Mantle-derived CO2-rich fluid entrapment in the lower crust and release via decompression: fluid inclusion systematics from metasedimentary granulite xenoliths in the Pannonian Basin

Carbon is mainly present as a CO₂-rich fluid in lithospheric upper mantle, while upon further upward transport, fluid-involved reactions can be expected in the lower crust, like promoting granulite facies metamorphism. Isotope composition of fluids, like CO₂-rich fluid inclusions in lower crustal xenoliths, serves as a direct tool to trace lithosphere-scale fluid processes and its potential effects on global carbon cycle. This study explores the significance and the fate of mantle-derived fluids, represented by primary and secondary fluid inclusion assemblages in metasedimentary granulites from the lower crust of the Pannonian Basin.

The studied xenoliths are made up mostly by garnet and sillimanite together with plagioclase, quartz, graphite, rutile and zircon in minor quantities. Garnet is mostly surrounded by fine-grained symplectitic aggregates of orthopyroxene, spinel ± plagioclase. The width of symplectitic corona and the extent of garnet breakdown vary at a thin section scale showing few micron sized rims and also the total replacement of garnet. Intact garnet, however hosts abundant primary graphite and fluid inclusions within its core, which were commonly co-entrapped with quartz, rutile and zircon. The smallest (2-3 µm) primary negative crystal-shaped fluid inclusions in garnet dominantly contain high-density (1.05-1.10 g/cm³) CO₂-rich fluid. He-Ne isotope analyses on primary garnet-hosted primary fluid inclusions showed R_c/R_a ratios of 6.3 ± 0.2, thus suggesting a subcontinental lithospheric mantle origin. Results on combined quartz-in-garnet and zircon-in-garnet elastic thermobarometry indicate entrapment at UHT conditions. The intersection of the entrapment isomekes is at a P-T of 1.3 ± 0.4 GPa and 1100 ± 70 ºC. Such P-T conditions are far not compatible with the recent MOHO depth in the Pannonian Basin and clearly indicate that entrapment took place in a crust much thicker than in present days. In the light of previous studies from the Pannonian Basin, garnet is unstable in the present-day lower crust, due to pronounced lithospheric thinning during the Miocene. We provide a calculation on the quantity of CO₂, which has been potential released by decompressional garnet breakdown. Such process serves as a newly discovered source of a delayed, secondary mantle degassing due to the residence of abundant mantle-derived CO₂ in fluid inclusions in garnet, – the most common mineral in the lower crust –, for millions of years. Potential release of such CO₂ may occur much later than leaving the stability field of garnet due to its metastable behavior, as evidenced by xenoliths.

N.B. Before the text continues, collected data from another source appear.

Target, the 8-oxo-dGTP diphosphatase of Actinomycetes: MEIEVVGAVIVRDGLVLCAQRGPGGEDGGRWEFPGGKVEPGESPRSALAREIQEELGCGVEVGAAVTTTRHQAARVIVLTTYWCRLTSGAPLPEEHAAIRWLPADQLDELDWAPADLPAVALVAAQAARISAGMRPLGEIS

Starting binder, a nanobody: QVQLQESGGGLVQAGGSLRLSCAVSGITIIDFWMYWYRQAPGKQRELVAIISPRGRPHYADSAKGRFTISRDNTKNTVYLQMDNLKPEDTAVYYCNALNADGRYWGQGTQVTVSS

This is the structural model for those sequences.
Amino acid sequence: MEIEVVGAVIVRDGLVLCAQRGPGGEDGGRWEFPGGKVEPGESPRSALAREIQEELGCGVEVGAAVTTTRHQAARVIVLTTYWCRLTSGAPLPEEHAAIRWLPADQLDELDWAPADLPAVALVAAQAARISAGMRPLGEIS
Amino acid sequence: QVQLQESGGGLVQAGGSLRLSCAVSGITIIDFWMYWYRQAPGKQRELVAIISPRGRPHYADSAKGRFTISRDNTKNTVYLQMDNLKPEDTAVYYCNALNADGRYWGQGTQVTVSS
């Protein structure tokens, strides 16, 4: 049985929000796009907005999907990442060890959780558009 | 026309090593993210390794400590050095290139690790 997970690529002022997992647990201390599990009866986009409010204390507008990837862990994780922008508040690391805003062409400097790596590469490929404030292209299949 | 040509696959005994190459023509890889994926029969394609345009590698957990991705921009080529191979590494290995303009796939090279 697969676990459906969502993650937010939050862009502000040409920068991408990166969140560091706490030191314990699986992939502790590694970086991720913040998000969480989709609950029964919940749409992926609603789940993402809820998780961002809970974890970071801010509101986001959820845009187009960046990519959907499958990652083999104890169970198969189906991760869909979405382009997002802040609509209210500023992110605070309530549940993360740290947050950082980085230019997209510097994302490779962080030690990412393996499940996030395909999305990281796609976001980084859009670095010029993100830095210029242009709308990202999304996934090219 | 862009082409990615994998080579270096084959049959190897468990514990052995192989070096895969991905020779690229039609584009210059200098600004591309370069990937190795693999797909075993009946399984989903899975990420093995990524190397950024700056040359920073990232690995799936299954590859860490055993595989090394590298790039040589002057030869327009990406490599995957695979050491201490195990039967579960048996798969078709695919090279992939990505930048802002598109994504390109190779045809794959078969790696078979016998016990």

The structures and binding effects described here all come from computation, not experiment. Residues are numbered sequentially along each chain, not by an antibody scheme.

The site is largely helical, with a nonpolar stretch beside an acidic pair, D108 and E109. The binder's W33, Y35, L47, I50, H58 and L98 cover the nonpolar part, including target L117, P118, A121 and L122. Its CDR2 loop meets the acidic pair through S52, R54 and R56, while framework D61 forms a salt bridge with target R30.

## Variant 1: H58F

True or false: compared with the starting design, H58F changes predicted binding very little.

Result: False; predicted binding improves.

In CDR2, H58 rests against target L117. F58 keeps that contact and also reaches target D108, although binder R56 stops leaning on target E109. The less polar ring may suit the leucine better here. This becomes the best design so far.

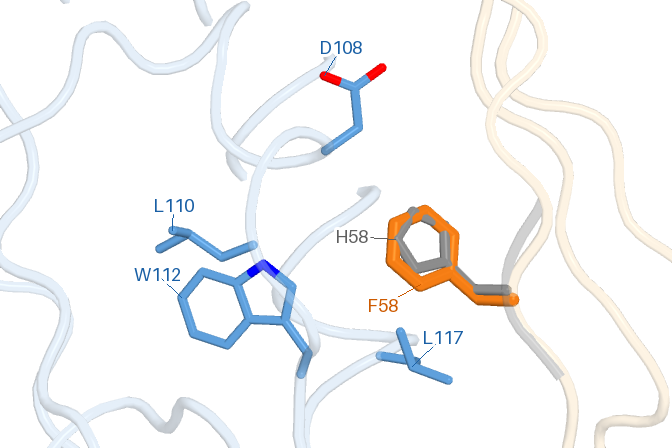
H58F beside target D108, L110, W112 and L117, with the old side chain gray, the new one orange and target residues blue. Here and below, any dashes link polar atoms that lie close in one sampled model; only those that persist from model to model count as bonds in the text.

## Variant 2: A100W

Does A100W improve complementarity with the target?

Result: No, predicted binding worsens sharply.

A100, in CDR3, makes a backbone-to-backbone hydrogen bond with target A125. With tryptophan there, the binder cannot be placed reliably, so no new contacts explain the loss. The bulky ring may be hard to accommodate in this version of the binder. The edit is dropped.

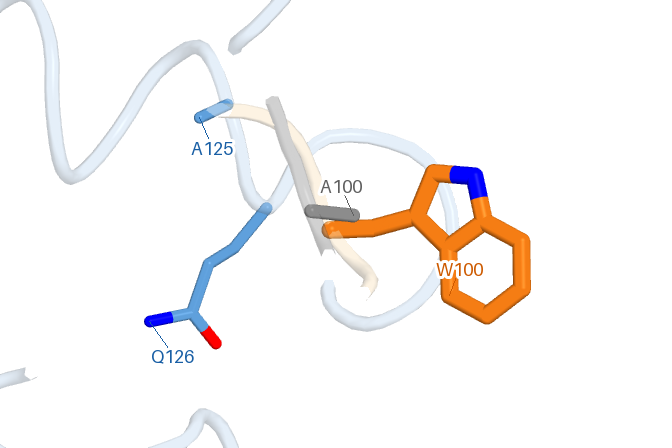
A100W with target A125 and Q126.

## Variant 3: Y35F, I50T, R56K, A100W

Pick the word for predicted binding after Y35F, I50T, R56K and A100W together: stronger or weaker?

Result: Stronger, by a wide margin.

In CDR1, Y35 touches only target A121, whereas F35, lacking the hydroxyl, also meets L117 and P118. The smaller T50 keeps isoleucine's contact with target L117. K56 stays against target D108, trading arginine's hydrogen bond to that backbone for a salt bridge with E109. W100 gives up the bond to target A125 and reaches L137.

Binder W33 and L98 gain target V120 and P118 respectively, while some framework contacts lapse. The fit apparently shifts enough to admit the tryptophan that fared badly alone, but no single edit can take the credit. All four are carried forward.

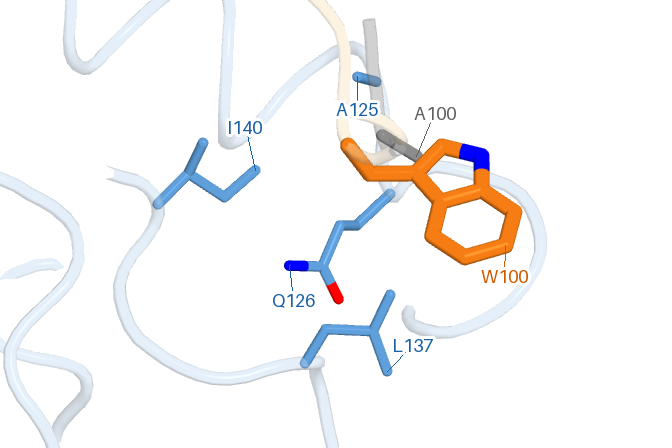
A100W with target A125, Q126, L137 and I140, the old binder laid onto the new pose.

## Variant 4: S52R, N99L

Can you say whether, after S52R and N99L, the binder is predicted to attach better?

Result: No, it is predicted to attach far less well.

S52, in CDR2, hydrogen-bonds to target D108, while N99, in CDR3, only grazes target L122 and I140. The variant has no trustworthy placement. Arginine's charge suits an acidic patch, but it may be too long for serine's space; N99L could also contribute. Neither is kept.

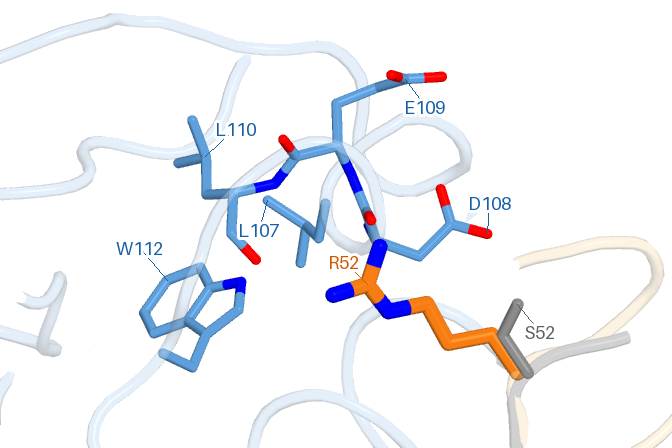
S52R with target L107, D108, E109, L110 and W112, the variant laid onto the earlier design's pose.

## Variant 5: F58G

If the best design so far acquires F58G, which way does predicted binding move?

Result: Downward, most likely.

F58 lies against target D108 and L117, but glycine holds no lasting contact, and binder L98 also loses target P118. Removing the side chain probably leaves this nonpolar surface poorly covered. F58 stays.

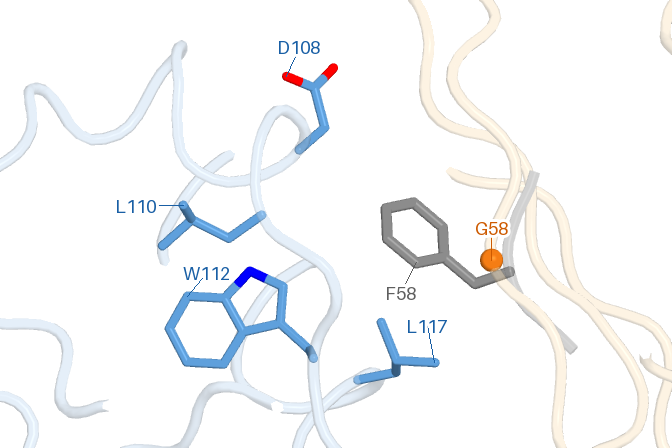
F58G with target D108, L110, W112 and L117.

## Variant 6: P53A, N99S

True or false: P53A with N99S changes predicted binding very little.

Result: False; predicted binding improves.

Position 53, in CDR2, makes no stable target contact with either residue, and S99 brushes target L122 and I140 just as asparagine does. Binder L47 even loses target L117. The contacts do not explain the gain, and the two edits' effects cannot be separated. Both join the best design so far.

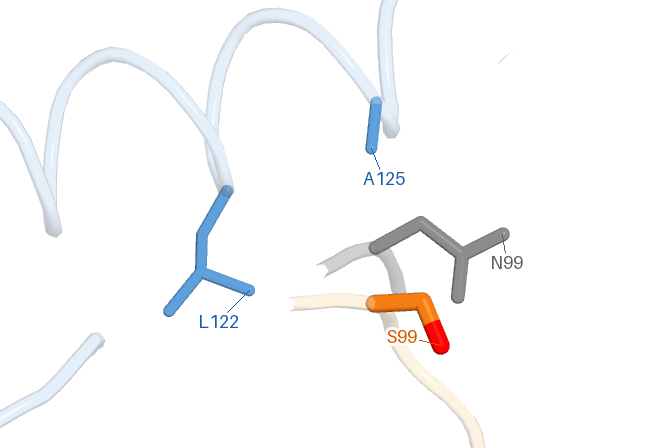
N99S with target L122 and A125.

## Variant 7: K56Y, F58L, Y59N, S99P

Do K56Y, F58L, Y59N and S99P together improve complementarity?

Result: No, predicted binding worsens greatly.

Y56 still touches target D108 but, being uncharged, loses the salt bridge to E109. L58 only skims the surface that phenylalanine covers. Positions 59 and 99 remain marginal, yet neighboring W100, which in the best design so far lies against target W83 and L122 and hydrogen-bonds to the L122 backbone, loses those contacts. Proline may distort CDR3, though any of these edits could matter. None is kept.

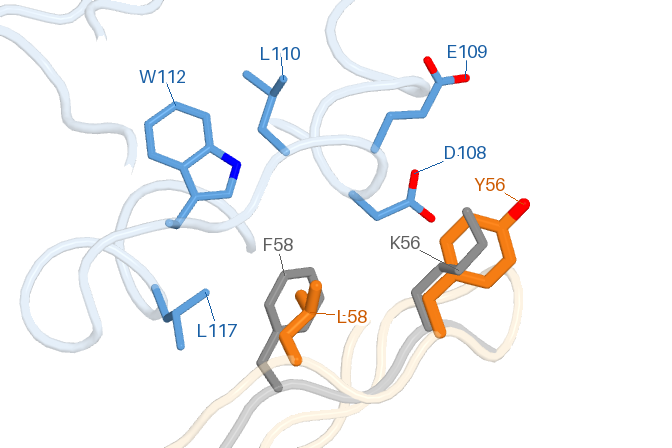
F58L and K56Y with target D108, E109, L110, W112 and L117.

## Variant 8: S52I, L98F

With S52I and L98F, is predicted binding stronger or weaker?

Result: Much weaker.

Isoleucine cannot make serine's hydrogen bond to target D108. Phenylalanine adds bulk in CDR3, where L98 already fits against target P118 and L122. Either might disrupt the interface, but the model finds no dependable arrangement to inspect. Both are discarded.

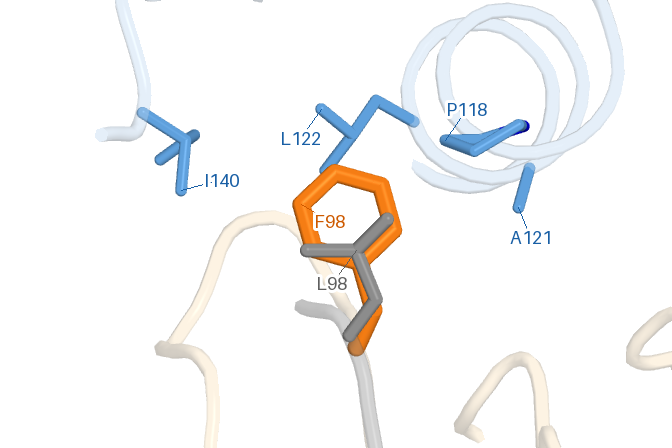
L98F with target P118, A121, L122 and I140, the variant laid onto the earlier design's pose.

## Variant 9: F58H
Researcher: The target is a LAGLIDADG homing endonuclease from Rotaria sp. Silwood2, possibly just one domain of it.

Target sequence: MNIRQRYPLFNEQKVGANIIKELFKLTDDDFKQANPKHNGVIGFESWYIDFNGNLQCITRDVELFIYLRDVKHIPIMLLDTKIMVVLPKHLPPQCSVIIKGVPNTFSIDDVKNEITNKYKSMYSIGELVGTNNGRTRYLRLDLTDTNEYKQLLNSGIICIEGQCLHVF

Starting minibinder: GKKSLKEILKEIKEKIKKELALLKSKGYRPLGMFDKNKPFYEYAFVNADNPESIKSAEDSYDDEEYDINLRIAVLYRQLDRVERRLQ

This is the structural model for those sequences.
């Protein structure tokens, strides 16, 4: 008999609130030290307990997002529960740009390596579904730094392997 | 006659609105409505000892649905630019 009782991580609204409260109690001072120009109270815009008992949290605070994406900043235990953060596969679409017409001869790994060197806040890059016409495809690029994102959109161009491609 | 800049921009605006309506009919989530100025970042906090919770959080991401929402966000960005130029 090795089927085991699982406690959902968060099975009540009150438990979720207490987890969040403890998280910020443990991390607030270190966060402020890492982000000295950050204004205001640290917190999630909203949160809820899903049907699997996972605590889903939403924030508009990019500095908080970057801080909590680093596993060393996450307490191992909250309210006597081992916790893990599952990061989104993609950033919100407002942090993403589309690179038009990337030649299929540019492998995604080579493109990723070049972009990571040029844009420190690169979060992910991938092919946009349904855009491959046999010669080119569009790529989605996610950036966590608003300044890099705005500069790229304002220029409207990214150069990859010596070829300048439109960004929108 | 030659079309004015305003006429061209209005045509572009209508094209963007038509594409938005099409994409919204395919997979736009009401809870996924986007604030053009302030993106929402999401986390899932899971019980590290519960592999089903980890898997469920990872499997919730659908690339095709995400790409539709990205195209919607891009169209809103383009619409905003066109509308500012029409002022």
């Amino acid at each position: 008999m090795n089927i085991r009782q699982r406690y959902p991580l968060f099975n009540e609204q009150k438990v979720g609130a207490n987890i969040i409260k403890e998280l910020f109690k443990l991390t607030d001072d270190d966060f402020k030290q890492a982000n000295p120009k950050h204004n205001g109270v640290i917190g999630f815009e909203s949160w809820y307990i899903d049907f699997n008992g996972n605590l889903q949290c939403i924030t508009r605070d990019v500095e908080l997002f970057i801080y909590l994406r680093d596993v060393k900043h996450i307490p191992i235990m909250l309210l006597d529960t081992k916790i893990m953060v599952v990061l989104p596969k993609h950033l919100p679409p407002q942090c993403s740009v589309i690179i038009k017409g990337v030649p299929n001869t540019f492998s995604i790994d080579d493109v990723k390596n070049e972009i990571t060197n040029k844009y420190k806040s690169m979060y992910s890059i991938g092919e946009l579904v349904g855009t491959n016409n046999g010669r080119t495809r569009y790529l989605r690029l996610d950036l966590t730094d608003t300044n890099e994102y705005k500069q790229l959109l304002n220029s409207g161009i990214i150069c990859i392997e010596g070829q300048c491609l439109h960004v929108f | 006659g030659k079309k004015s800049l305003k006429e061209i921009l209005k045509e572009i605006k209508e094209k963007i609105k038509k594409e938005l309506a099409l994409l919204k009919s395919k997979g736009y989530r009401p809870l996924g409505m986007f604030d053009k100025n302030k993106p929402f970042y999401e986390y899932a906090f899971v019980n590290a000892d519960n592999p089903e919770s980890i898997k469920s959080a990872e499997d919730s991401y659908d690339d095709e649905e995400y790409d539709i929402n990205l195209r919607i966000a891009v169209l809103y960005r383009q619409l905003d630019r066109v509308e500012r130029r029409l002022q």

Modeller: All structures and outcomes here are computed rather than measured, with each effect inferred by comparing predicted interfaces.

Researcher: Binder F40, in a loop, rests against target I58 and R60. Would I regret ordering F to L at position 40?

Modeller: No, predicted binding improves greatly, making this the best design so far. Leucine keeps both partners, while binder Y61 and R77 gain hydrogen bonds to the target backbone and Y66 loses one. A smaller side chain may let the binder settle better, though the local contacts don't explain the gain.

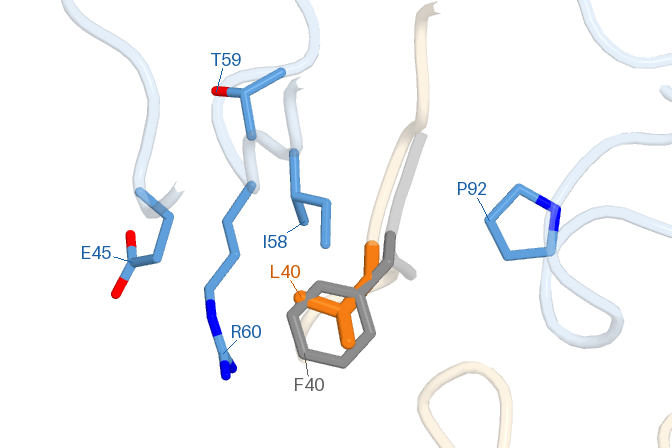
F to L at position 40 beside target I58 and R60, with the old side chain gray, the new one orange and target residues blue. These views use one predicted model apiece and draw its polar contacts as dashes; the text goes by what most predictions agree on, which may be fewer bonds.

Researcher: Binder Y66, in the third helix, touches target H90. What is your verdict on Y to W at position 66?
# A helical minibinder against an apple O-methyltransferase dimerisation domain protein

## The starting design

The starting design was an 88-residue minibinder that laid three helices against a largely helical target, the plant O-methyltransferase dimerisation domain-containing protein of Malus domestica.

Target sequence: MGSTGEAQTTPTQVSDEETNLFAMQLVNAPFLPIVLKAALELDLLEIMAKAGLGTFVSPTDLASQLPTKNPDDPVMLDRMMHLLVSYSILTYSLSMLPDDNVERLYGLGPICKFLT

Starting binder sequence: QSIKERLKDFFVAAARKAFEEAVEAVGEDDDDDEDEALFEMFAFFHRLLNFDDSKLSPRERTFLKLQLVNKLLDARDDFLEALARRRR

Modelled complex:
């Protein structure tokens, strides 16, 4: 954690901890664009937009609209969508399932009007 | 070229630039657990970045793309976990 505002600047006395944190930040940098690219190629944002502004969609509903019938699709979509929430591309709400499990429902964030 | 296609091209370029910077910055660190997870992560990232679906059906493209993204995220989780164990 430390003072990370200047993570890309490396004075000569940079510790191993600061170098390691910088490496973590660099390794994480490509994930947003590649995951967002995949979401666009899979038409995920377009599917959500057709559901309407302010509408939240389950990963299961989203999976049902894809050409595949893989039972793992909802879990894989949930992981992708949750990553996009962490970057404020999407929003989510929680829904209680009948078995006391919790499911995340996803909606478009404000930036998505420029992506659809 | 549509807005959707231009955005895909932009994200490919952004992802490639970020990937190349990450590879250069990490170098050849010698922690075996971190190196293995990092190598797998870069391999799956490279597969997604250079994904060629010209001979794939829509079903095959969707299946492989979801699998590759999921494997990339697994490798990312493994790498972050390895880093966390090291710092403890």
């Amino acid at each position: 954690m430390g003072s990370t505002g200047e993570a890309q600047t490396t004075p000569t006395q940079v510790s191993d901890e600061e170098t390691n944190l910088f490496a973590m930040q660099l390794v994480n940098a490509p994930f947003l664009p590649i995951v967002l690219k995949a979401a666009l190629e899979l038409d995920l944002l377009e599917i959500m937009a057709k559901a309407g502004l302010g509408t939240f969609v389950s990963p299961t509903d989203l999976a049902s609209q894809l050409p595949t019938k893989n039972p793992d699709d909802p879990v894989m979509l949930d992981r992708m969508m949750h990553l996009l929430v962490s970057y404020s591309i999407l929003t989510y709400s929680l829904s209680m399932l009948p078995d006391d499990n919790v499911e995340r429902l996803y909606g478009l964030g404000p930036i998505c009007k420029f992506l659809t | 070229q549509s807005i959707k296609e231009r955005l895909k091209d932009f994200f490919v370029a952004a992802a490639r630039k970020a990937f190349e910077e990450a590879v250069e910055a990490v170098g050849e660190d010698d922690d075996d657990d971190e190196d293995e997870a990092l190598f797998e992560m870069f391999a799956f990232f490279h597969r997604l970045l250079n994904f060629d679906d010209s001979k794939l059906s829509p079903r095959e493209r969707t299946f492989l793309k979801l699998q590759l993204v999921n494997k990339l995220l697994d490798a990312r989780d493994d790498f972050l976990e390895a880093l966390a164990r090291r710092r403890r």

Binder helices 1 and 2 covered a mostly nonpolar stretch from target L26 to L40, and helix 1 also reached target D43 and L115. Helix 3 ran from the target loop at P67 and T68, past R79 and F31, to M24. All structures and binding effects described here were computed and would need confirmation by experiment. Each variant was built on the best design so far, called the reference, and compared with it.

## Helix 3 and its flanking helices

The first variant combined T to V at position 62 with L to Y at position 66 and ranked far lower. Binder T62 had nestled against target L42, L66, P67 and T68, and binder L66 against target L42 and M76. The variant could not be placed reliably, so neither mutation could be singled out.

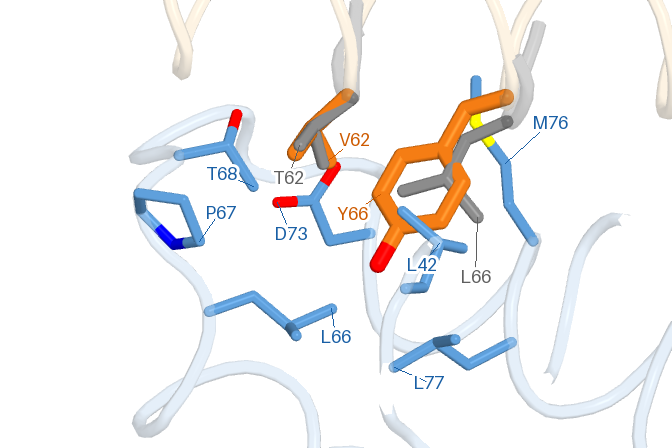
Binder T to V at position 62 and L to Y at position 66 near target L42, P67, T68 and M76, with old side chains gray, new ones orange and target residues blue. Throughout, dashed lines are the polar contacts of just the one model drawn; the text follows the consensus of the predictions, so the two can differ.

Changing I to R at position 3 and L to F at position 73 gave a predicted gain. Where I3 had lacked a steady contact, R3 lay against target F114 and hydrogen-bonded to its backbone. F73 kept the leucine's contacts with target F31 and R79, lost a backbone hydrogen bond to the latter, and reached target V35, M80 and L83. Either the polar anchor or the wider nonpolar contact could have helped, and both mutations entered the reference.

In the light of our results, recent mantle degassing detected by surface-subsurface noble gas isotopic measurements does not always require a direct connection to the mantle or to a cooling magma chamber, but can be derived by destabilization of the lower crust. Accordingly, this mechanism should be taken into account when estimating geological carbon fluxes, as its contribution may be substantial and could potentially influence the overall carbon budget within the Earth system. Incorporating this factor into flux calculations is therefore essential, particularly in post-rift basins, characterized by significant crustal thinning for achieving a more accurate and comprehensive understanding of long-term carbon cycling and its geodynamic controls.